In all cases, the heirs and those who expect to be heirs must remember the estate planning attorney who creates the will or trust works for the parent and not for them. It’s the estate planning attorney’s role to counsel their clients, which they can do best if they have the complete picture of how the family dynamics operate.

Reference: Next Avenue (Oct. 13, 2022) “Where There’s a Will, There Can Be a War”

How Do You Divide Inheritance among Children?

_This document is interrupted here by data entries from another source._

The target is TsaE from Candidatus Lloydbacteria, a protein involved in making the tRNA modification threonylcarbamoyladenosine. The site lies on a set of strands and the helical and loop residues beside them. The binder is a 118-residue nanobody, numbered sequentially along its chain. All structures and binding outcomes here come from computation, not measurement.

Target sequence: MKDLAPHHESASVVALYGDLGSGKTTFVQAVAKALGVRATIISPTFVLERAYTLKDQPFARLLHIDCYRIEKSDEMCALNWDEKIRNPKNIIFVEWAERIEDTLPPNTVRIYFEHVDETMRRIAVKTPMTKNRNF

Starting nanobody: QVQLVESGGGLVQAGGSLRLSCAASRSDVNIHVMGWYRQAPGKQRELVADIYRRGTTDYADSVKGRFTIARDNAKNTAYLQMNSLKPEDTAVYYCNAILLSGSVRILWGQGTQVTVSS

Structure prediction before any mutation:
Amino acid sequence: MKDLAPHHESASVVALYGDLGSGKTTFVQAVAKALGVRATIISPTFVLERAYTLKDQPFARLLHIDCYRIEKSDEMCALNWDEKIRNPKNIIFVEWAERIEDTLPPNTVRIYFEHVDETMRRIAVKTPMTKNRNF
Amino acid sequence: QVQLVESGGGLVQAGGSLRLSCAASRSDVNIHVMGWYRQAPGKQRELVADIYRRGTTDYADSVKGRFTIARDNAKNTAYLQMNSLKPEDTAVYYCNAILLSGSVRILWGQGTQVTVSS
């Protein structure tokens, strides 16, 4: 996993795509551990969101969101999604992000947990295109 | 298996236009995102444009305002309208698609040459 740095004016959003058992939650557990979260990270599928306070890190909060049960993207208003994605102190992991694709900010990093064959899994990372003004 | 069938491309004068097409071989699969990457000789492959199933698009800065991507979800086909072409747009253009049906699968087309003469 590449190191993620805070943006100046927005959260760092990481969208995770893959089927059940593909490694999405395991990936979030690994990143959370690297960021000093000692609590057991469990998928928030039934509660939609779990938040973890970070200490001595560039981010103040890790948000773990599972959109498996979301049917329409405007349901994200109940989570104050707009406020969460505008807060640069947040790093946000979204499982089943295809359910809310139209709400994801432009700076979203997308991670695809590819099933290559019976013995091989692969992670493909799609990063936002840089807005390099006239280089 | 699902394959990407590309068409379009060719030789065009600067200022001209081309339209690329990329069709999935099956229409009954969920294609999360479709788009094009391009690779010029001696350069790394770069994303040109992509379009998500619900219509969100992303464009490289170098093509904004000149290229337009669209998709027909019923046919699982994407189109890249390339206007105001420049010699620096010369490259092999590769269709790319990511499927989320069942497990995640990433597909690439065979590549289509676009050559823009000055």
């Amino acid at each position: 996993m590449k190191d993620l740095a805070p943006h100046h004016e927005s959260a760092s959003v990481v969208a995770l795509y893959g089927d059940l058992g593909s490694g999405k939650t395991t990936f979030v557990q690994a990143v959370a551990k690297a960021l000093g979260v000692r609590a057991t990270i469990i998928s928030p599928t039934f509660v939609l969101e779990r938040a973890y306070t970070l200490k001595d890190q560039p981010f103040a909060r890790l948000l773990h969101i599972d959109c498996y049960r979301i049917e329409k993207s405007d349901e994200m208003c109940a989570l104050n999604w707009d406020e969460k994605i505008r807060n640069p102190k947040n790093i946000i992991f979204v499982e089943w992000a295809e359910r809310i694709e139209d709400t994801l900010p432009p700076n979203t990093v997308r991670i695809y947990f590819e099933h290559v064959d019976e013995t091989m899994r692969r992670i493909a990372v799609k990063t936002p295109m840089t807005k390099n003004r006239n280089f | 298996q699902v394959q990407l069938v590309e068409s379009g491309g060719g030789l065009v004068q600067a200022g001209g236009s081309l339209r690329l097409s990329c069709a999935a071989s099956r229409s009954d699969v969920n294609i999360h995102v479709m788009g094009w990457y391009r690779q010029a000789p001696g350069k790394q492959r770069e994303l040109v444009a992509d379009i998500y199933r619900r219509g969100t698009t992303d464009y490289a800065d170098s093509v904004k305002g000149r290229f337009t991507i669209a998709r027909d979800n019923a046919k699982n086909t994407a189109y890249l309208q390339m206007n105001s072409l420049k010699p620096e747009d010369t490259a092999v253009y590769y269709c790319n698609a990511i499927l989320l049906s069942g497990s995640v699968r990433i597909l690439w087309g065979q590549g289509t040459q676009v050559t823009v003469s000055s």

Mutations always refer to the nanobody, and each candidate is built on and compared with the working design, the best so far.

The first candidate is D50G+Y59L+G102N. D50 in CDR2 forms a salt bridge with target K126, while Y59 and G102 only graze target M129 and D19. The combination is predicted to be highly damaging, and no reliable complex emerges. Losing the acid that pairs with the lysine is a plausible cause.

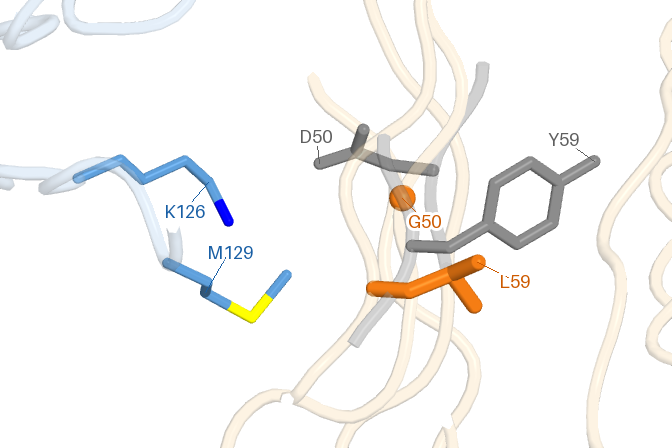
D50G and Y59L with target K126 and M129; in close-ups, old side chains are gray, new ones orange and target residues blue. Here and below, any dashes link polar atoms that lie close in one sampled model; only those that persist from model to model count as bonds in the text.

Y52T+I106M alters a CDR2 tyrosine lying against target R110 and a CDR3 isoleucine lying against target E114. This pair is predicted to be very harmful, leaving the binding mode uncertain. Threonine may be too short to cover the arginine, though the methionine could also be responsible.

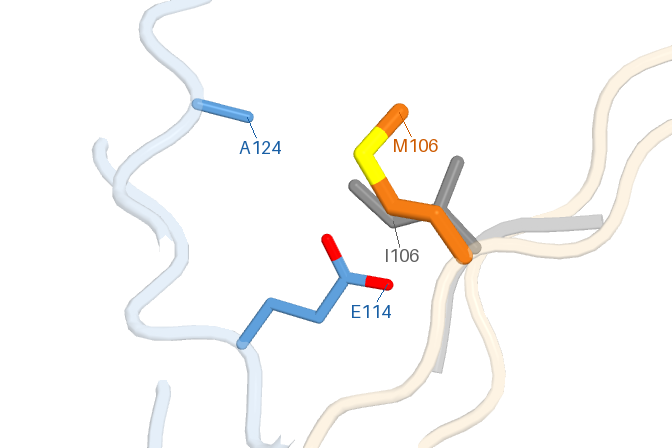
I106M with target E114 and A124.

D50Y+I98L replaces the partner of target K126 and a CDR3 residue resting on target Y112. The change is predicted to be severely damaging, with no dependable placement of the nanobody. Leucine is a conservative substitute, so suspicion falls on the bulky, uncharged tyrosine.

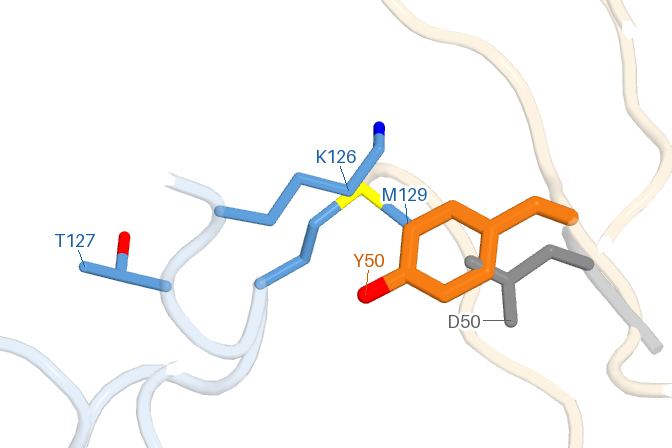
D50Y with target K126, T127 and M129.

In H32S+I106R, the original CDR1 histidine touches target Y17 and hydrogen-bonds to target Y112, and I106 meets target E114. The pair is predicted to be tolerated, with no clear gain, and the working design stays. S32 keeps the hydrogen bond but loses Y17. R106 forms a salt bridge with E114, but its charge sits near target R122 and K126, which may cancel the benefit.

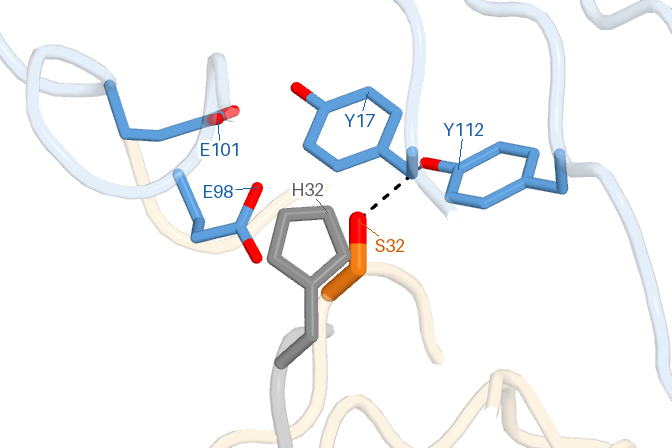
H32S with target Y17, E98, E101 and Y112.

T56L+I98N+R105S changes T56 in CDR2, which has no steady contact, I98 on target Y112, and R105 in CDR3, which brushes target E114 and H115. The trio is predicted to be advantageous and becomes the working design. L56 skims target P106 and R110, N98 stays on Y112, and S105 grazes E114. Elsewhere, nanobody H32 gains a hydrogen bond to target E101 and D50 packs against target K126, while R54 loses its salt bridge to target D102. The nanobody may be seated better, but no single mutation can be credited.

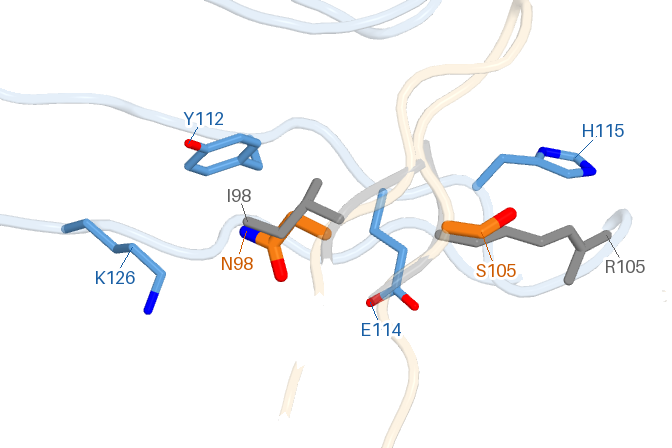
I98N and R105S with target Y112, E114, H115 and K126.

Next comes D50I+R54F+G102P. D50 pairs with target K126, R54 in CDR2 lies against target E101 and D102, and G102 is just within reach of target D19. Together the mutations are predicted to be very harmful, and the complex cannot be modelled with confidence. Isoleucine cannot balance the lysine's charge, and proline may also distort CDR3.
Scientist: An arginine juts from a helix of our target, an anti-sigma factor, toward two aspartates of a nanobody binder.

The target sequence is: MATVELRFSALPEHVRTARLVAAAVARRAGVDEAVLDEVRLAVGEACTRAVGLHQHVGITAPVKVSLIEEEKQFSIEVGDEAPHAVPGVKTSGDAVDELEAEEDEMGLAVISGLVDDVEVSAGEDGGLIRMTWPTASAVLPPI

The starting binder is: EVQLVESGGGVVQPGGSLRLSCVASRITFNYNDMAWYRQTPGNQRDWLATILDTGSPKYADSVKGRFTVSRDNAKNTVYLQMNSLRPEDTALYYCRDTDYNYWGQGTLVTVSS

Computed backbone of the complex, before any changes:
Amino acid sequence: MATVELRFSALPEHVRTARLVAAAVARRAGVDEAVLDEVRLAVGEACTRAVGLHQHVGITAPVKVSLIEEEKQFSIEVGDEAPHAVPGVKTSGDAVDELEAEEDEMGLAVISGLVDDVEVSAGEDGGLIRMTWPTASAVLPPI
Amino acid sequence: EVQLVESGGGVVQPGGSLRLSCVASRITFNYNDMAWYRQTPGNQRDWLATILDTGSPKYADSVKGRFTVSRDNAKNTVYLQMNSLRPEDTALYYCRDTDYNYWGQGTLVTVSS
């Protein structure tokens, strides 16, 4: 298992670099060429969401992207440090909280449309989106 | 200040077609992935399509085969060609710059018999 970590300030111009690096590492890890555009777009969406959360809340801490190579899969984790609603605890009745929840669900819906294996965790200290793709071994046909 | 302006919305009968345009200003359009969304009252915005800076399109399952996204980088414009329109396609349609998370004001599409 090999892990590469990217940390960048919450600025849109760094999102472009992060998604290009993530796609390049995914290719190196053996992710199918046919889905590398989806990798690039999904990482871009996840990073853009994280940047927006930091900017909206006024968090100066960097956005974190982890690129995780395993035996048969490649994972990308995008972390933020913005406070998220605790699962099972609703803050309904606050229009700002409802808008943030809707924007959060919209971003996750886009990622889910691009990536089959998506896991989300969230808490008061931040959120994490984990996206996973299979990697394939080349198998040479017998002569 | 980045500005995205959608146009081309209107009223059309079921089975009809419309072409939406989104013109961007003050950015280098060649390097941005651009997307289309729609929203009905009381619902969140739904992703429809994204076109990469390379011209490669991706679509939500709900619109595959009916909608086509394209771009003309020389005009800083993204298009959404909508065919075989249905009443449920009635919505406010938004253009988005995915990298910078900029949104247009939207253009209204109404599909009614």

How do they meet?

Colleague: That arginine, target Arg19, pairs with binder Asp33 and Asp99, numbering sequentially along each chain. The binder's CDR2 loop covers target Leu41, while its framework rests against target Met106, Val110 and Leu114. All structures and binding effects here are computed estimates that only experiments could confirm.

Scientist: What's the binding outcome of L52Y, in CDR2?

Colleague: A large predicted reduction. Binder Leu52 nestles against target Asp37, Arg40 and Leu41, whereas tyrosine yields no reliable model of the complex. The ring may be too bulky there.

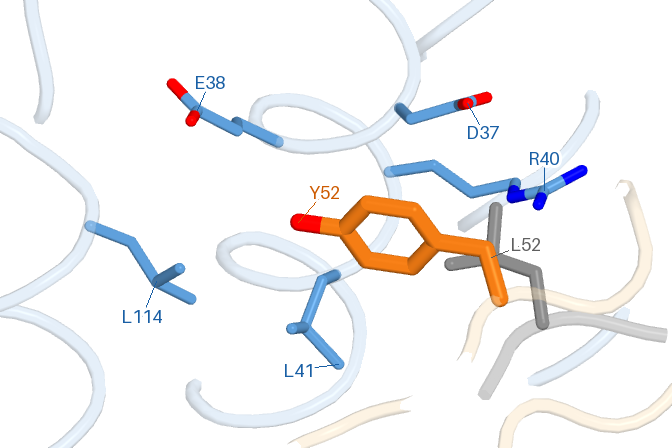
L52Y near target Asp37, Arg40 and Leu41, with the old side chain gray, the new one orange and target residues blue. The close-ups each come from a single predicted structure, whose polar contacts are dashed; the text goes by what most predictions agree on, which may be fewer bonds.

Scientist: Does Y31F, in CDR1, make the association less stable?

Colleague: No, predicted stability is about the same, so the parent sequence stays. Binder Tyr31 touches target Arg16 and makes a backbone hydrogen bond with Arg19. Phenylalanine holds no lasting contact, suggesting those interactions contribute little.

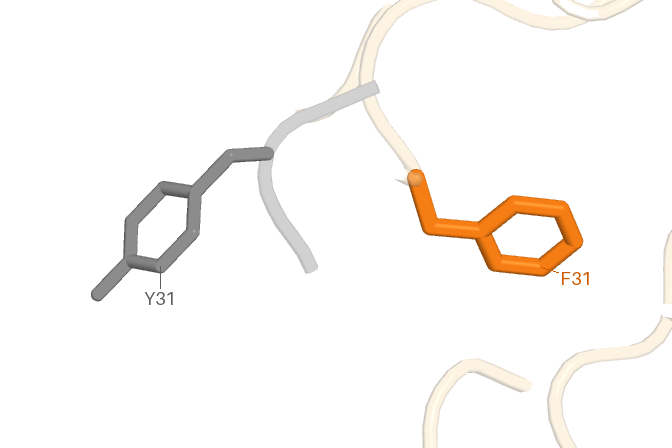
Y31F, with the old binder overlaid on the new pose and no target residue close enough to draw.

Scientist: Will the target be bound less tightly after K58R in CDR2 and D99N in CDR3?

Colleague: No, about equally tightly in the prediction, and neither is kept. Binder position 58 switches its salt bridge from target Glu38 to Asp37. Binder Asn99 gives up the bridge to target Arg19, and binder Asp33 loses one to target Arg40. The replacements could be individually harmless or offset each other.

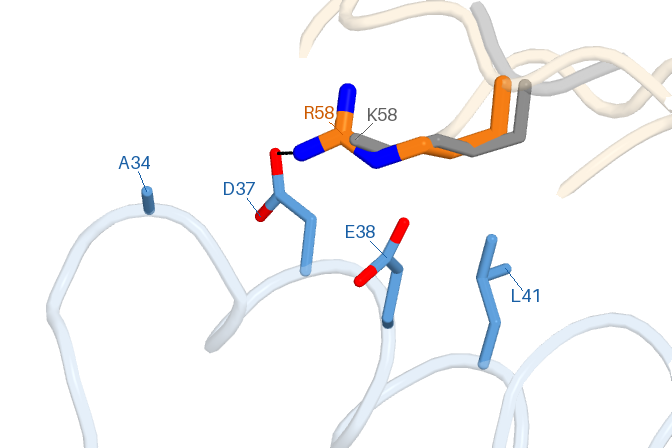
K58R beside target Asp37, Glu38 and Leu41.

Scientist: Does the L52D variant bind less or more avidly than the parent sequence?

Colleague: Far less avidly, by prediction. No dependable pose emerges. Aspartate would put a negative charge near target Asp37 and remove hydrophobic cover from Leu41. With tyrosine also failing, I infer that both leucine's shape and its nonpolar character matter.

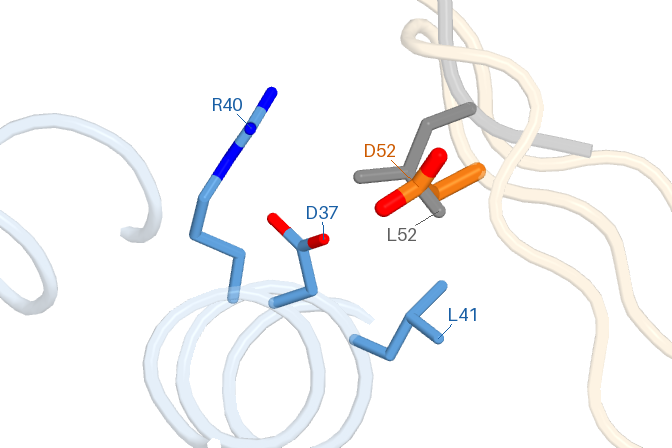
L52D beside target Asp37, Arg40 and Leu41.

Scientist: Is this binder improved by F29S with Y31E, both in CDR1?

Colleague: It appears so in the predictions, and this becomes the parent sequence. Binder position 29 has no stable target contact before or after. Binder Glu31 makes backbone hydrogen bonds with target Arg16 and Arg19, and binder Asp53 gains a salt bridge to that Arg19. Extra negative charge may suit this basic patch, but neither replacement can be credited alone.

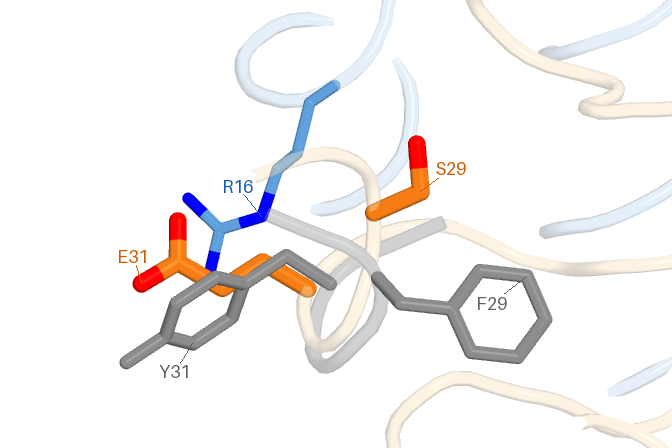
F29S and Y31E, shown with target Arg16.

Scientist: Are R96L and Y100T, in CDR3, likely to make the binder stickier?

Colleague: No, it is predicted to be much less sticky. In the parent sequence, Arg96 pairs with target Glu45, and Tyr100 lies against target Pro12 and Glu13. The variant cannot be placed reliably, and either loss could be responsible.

A father who owns a home and has a healthy $300,000 IRA has two adult children. The youngest, who is disabled, takes care of his father and needs money to live on. The second son is successful and has five children. The younger son has no pension plan and no IRA. The father wants help deciding how to distribute 300 shares of Microsoft, worth about $72,000. The question from a recent article in nj.com is “What’s the best way to split my estate for my kids?” The answer is more complicated than simply how to transfer the stock.

Before the father makes any kind of gift or bequest to his son, he needs to consider whether the son will be eligible for governmental assistance based on his disability and assets. If so, or if the son is already receiving government benefits, any kind of gift or inheritance could make him ineligible. A Third-Party Special Needs Trust may be the best way to maintain the son’s eligibility, while allowing assets to be given to him.

Inherited assets and gifts—but not an IRA or annuities—receive a step-up in basis. The gain on the stock from the time it was purchased and the value at the time of the father’s death will not be taxed. If, however, the stock is gifted to a grandchild, the grandchild will take the grandfather’s basis and upon the sale of the stock, they’ll have to pay the tax on the difference between the sales price and the original price.

You should also consider the impact on Medicaid. If funds are gifted to the son, Medicaid will have a gift-year lookback period and the gifting could make the father ineligible for Medicaid coverage for five years.

An IRA must be initially funded with cash. Once funded, stocks held in one IRA may be transferred to another IRA owned by the same person, and upon death they can go to an inherited IRA for a beneficiary. However, in this case, if the son doesn’t have any earned income and doesn’t have an IRA, the stock can’t be moved into an IRA.

Gifting may be an option. A person may give up to $15,000 per year, per person, without having to file a gift tax return with the IRS. Larger amounts may also be given but a gift tax return must be filed. Each taxpayer has a $11.7 million total over the course of their lifetime to gift with no tax or to leave at death. (Either way, it is a total of $11.7 million, whether given with warm hands or left at death.) When you reach that point, which most don’t, then you’ll need to pay gift taxes.

Medical expenses and educational expenses may be paid for another person, as long as they are paid directly to the educational institution or health care provider. This is not considered a taxable gift.

This person would benefit from sitting down with an estate planning attorney and exploring how to best prepare for his youngest son’s future after the father passes, rather than worrying about the Microsoft stock. There are bigger issues to deal with here.

Reference: nj.com (June 24, 2021) “What’s the best way to split my estate for my kids?”